Masih tetap berada pada jajaran Tiga besar di Kalimantan Selatan pada tahun sebelumnya nilai IPM Tabalong adalah 72,60 dan di Tahun 2022 naik menjadi 73,13.

Peningkatan IPM tersebut memberikan pengaruh terhadap menjadi terkenalnya Kabupaten Tabalong. Pasalnya semula, Bumi Sarabakawa angka IPMnya berada di peringkat 10 dari 12 Kabupaten/Kota di Kalsel dan berhasil menjadi peringkat 3 dibawah Kota Banjarbaru dan Banjarmasin.

Hal tersebut disampaikan Bupati Tabalong H Anang Syakhfiani beberapa waktu lalu saat sampaikan arahan dalam Forum Konsultasi Publik dalam rangka penyusunan Rancangan Awal Rencana Pemerintah Daerah (RKPD) Kabupaten Tabalong Tahun 2024 di Tanjung.

“Tahun 2022 nilai IPM dari 72,60 menjadi 73,13, Tabalong konsisten bertahan di peringkat 3”, ujar Bupati Tabalong H Anang Syakhfiani.

Ia mengungkapkan kekurangan Tabalong dalam meningkatkan angka IPM hanya pada pengeluaran perkapita.

Oleh sebab itu, ia meminta untuk menggeser sebagian belanja daerah terkait desa ke dana desa yang akan berdampak terhadap peningkatan IPM ini.

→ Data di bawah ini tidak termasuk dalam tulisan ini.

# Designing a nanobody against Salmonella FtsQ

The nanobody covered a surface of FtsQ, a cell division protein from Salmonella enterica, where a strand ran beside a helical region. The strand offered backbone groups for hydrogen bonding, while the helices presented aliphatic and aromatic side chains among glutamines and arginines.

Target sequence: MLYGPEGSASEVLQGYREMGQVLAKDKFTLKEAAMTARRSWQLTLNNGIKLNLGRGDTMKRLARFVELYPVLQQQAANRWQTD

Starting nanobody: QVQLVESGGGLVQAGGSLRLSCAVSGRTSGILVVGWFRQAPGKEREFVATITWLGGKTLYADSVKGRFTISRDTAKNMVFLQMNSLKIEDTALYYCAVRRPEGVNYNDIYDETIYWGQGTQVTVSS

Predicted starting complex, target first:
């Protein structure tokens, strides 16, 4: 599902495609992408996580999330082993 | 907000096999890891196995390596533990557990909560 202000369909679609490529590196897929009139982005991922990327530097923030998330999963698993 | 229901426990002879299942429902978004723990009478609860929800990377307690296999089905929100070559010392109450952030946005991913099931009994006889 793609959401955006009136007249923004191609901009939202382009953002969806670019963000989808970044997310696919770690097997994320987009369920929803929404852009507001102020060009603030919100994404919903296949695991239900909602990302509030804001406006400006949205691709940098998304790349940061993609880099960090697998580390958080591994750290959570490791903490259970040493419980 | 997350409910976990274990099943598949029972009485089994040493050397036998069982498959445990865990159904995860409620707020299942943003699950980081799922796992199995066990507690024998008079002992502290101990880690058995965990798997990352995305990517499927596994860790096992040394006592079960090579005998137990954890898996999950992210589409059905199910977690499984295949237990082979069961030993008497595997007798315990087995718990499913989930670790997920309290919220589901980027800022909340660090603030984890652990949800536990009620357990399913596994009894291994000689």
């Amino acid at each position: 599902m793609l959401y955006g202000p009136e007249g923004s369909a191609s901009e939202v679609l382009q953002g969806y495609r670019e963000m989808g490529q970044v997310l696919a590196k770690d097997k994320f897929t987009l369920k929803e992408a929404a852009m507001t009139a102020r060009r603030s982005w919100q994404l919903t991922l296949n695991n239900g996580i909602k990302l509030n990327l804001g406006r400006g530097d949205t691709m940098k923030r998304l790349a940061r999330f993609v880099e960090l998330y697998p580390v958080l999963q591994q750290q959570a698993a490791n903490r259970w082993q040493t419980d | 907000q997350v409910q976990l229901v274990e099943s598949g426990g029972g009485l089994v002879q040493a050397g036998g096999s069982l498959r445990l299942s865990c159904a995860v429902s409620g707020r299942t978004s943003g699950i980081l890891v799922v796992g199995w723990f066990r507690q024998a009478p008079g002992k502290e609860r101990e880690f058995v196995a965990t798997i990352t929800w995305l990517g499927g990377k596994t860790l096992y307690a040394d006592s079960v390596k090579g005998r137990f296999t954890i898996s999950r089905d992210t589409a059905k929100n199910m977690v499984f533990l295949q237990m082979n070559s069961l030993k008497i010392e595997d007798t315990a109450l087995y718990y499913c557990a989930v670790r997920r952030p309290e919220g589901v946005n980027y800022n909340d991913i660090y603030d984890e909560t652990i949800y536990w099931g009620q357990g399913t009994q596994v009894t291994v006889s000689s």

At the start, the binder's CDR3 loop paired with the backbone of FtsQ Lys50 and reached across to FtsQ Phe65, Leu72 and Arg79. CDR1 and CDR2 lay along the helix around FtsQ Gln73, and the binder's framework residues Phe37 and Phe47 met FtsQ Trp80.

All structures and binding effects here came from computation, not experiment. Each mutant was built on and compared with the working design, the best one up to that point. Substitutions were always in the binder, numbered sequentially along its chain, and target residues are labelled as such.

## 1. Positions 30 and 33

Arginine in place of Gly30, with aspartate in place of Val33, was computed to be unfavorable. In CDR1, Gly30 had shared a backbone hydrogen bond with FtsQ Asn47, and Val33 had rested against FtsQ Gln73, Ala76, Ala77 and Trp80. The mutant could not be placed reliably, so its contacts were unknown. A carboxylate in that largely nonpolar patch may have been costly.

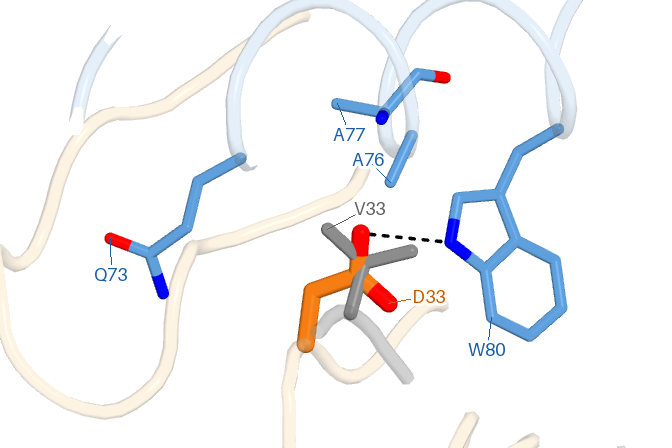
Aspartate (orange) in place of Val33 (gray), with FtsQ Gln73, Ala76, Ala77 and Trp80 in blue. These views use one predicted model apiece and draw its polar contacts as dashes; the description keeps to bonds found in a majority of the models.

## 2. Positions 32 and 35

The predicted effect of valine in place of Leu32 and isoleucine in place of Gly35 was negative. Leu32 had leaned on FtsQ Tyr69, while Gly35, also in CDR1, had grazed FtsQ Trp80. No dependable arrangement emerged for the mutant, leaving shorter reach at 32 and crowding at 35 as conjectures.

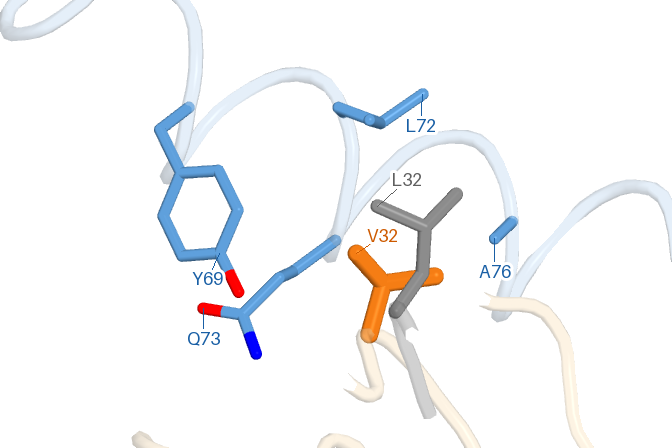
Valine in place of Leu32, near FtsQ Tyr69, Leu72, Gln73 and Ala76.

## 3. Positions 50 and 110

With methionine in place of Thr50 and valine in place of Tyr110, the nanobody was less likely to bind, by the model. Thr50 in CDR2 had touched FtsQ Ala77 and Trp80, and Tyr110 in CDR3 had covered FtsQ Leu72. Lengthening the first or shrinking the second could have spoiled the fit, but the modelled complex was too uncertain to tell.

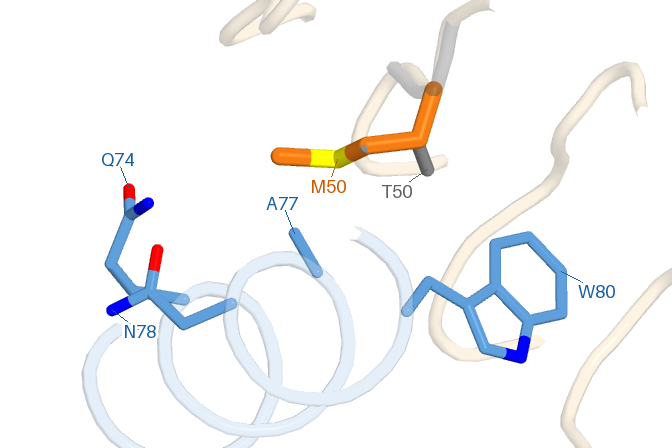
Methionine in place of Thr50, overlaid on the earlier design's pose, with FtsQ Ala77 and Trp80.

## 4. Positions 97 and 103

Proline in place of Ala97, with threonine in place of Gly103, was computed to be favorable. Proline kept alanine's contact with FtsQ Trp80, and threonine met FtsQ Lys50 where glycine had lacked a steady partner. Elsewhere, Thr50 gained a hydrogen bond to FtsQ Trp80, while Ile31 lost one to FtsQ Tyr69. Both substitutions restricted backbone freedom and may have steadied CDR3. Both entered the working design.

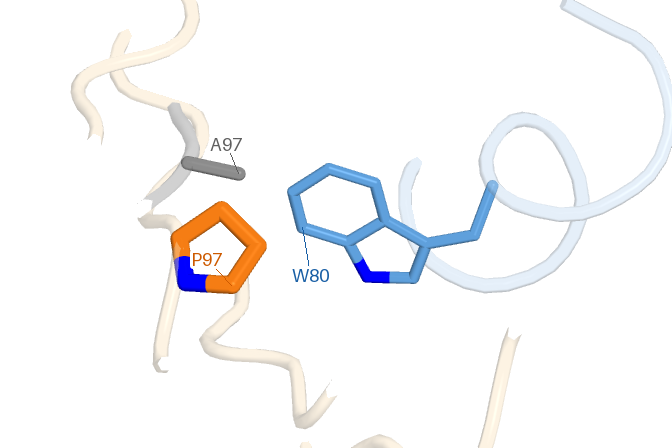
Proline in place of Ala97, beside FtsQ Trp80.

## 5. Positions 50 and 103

“Kalau perlu kita buat lagi peraturan bupati yang pernah kita terbitkan pada tahun 2014 misalnya 50 persen dari ADD harus digunakan untuk membangun infrastruktur yang harus menggunakan tenaga lokal dengan sistem padat karya, termasuk harus membeli material lokal yang akan multiplayer efek”, jelas Bupati. (mer/din)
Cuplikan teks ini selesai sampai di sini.